Tomorrow, & Tomorrow, & Tomorrow Review

Summary (from the publisher):
9780593321201On a bitter-cold day, in the December of his junior year at Harvard, Sam Masur exits a subway car and sees, amid the hordes of people waiting on the platform, Sadie Green. He calls her name. For a moment, she pretends she hasn’t heard him, but then, she turns, and a game begins: a legendary collaboration that will launch them to stardom. These friends, intimates since childhood, borrow money, beg favors, and, before even graduating college, they have created their first blockbuster, Ichigo. Overnight, the world is theirs. Not even twenty-five years old, Sam and Sadie are brilliant, successful, and rich, but these qualities won’t protect them from their own creative ambitions or the betrayals of their hearts.

Spanning thirty years, from Cambridge, Massachusetts, to Venice Beach, California, and lands in between and far beyond, Gabrielle Zevin’s Tomorrow, and Tomorrow, and Tomorrow is a dazzling and intricately imagined novel that examines the multifarious nature of identity, disability, failure, the redemptive possibilities in play, and above all, our need to connect: to be loved and to love. Yes, it is a love story, but it is not one you have read before.

My Rating: 5/5 Stars

My Thoughts: 

Gabrielle Zevin is one of those authors that I knew I would read at some point – I borrowed her adult novels The Storied Life of A.J. Fikry and Young Jane Young from the library when I returned Tomorrow, & Tomorrow, & Tomorrow and I cannot believe I still have not read her YA novel, Elsewhere – and I’m so glad I started with Tomorrow, & Tomorrow, & Tomorrow. This novel is for sure a favorite book of 2022…and potentially one of my favorite books ever. 
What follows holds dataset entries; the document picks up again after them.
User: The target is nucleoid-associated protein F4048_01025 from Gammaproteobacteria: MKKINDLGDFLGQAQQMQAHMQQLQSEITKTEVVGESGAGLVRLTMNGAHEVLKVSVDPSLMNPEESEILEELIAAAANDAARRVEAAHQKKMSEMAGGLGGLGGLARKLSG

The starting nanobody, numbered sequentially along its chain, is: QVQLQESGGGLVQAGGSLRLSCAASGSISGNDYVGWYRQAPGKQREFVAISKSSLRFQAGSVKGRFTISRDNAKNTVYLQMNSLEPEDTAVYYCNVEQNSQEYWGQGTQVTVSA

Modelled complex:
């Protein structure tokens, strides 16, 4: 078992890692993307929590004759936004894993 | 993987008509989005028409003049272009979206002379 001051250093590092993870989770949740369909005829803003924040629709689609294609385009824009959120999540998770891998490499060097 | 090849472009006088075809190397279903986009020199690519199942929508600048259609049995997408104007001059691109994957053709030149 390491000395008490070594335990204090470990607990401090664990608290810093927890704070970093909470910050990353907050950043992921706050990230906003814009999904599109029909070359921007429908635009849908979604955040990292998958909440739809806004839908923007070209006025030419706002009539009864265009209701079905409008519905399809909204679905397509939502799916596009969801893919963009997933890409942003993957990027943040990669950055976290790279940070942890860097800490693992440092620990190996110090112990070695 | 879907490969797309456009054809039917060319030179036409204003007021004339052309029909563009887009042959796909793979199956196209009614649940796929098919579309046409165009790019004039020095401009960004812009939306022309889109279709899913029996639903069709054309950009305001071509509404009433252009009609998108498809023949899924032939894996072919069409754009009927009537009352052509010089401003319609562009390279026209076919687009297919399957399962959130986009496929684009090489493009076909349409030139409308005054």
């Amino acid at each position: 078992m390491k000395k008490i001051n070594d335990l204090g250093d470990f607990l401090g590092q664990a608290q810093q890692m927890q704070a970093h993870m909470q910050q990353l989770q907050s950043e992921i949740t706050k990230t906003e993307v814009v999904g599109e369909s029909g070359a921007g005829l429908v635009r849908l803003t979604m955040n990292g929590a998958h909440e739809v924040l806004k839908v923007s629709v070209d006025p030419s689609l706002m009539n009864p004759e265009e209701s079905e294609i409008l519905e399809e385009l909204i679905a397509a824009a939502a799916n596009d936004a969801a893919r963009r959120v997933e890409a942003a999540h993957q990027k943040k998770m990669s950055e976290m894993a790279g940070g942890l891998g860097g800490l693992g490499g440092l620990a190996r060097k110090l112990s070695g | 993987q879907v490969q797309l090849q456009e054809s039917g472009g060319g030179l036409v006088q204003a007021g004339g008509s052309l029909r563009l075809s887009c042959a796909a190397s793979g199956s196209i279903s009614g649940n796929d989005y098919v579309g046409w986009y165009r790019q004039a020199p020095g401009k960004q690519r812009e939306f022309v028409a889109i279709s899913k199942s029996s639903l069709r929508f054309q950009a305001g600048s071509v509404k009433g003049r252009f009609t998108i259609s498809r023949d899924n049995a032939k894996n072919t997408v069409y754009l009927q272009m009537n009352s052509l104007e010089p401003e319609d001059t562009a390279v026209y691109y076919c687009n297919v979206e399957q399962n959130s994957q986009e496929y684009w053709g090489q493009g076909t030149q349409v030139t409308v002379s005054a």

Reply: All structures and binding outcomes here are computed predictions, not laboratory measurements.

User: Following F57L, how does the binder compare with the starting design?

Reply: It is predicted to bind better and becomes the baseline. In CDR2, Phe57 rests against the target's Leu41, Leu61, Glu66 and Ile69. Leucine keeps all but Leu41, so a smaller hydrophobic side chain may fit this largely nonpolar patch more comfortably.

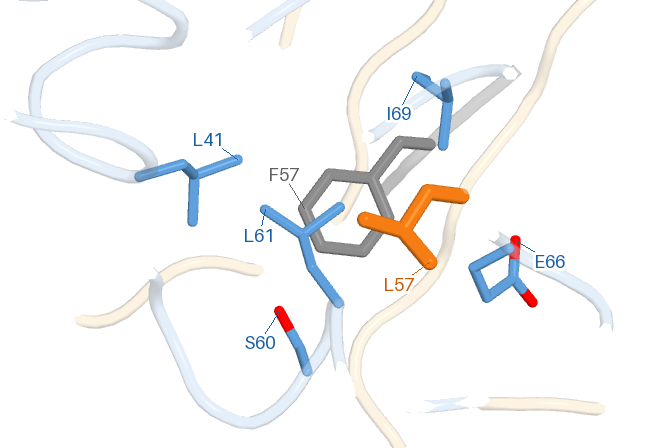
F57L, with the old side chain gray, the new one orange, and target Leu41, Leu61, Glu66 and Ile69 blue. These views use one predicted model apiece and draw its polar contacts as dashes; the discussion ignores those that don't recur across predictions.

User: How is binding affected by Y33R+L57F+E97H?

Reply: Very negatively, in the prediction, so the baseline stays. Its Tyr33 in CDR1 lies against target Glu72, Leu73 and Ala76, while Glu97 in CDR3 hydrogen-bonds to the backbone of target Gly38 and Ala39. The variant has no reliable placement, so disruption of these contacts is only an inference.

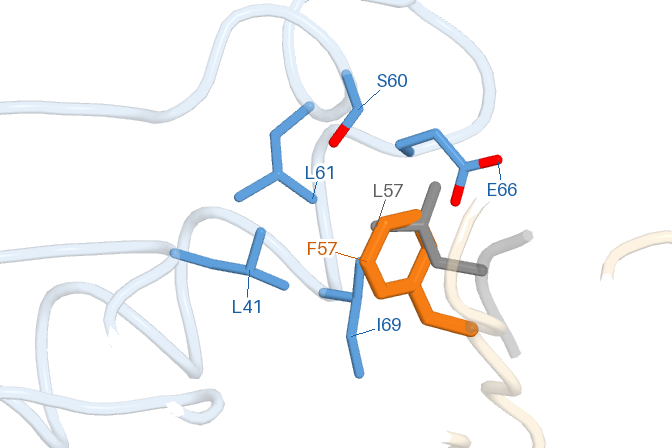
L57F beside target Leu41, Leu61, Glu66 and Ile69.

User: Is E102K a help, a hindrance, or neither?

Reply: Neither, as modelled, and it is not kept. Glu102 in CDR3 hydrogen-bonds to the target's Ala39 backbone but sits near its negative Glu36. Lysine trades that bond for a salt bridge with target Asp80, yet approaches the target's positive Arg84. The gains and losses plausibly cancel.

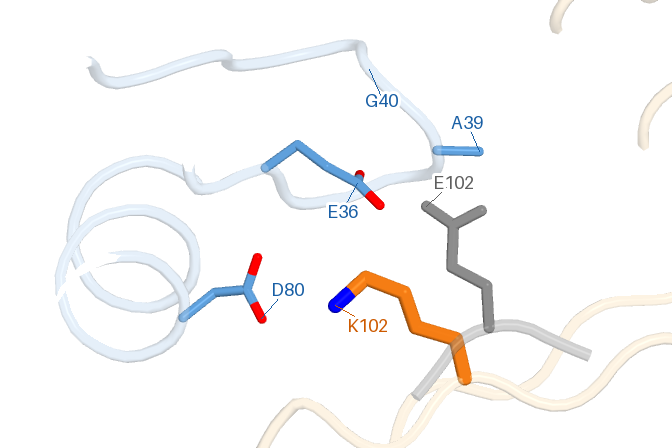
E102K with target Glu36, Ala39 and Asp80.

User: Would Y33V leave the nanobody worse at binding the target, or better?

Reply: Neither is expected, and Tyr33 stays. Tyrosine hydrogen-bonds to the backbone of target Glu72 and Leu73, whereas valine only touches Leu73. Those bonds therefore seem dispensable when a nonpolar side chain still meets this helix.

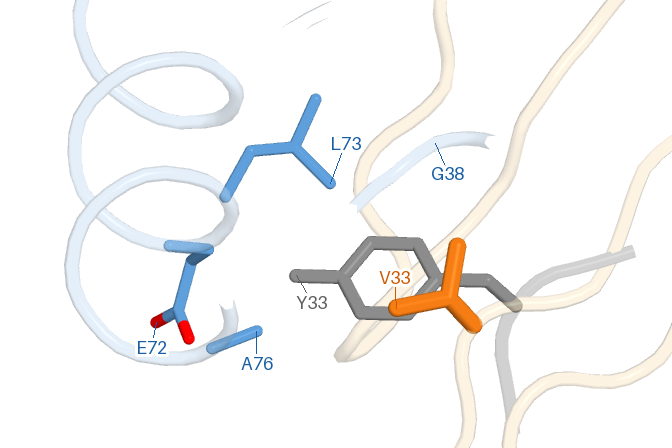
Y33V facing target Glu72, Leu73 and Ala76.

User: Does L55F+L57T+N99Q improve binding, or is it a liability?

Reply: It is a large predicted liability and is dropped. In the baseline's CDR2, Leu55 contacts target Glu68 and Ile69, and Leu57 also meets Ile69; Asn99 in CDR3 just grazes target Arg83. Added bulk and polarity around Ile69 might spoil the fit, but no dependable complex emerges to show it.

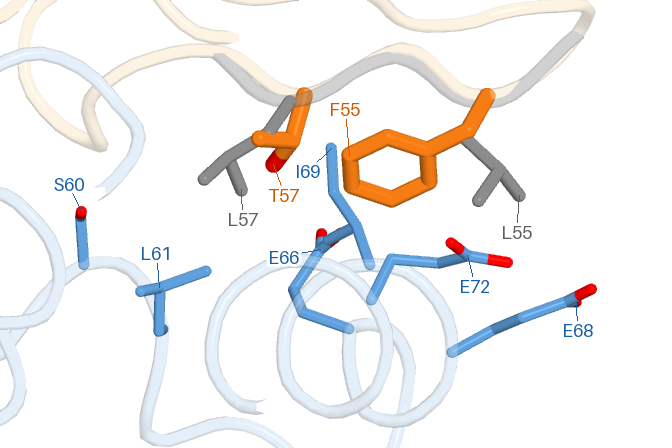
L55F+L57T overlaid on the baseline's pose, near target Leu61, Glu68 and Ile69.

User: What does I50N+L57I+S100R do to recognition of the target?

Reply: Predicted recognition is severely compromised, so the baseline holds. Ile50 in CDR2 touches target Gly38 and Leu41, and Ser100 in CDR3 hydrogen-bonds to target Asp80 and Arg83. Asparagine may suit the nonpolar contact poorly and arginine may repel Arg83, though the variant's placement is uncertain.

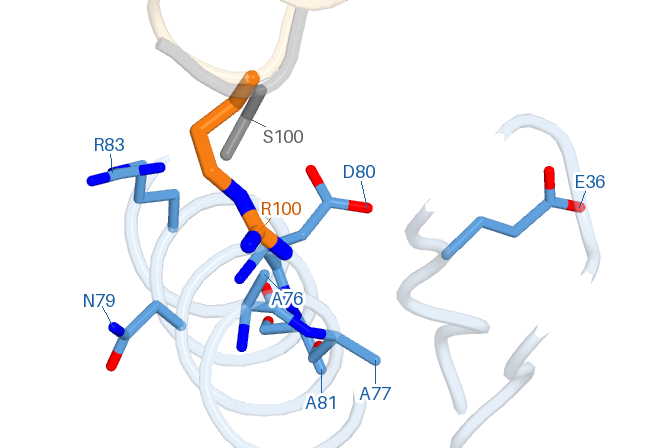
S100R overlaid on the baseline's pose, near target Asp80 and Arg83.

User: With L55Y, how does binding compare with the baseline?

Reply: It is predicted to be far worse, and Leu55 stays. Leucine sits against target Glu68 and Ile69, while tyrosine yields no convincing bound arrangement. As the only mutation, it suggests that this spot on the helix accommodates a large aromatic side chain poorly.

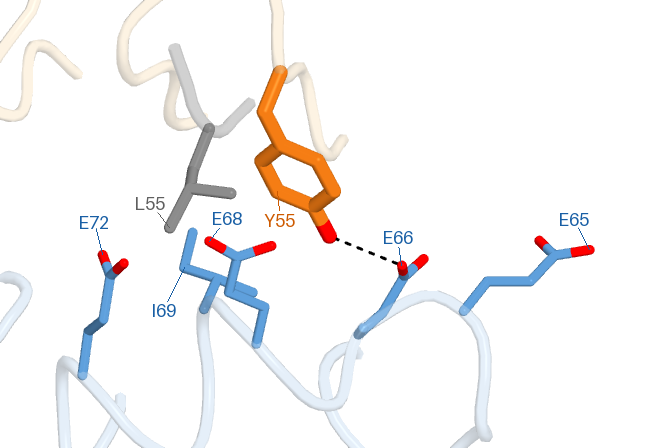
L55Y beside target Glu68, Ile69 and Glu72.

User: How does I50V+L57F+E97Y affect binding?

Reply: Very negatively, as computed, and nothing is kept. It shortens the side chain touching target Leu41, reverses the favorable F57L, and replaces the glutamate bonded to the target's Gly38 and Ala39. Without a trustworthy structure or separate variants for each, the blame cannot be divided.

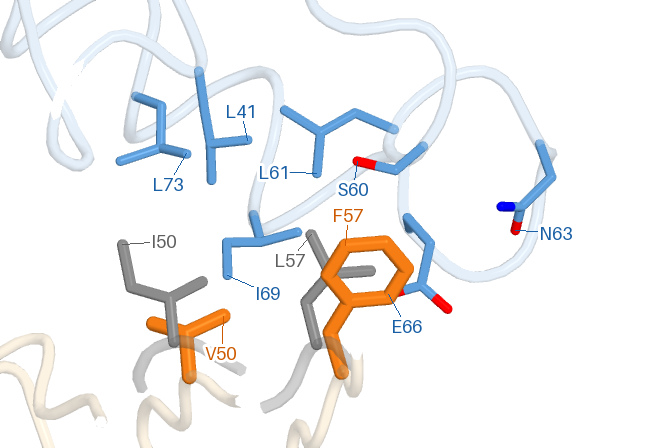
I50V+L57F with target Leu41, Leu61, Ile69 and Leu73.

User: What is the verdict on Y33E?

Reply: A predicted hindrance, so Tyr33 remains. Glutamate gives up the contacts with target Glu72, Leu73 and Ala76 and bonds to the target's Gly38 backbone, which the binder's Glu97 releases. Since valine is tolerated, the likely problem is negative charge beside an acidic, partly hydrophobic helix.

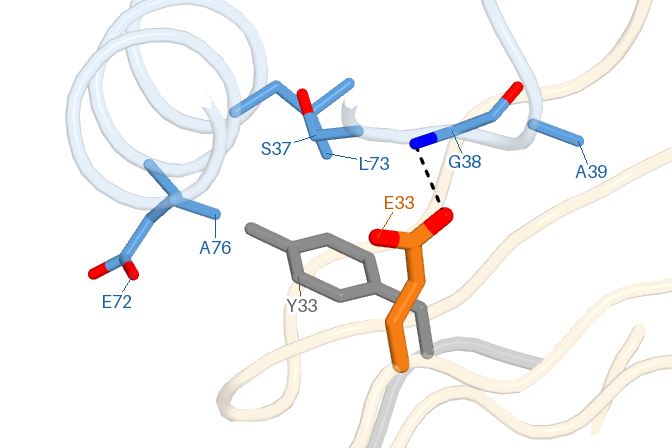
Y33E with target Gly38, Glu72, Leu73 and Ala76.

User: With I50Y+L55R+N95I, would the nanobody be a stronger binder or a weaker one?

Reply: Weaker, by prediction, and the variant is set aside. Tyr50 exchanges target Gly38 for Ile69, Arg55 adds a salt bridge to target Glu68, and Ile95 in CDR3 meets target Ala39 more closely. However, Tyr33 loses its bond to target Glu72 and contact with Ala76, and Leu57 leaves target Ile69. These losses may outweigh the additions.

Tomorrow, & Tomorrow, & Tomorrow is one of those books that define the feeling of “I couldn’t put this book down.” When I tell you I devoured this book, I devoured this book. I didn’t know what to expect going in, other than the basic of premise of two childhood friends coming together again in college to create a video game, and I highly, highly recommend going into this one as little as possible. There is much more to that basic premise, as Sadie and Sam’s game, also produced by their friend, Marx, skyrockets and leads the team into mass popularity. The books tackles so many themes, including but not limited to friendship, family, romance, living with a disability, success and fame, failure, and relationship abuse. The book is adult fiction, but starts with Sam & Sadie as teenagers and transitions from their first time hanging out to college and then into their company and games. It has the perfect cross-over appeal while having some of the best writing I’ve EVER read.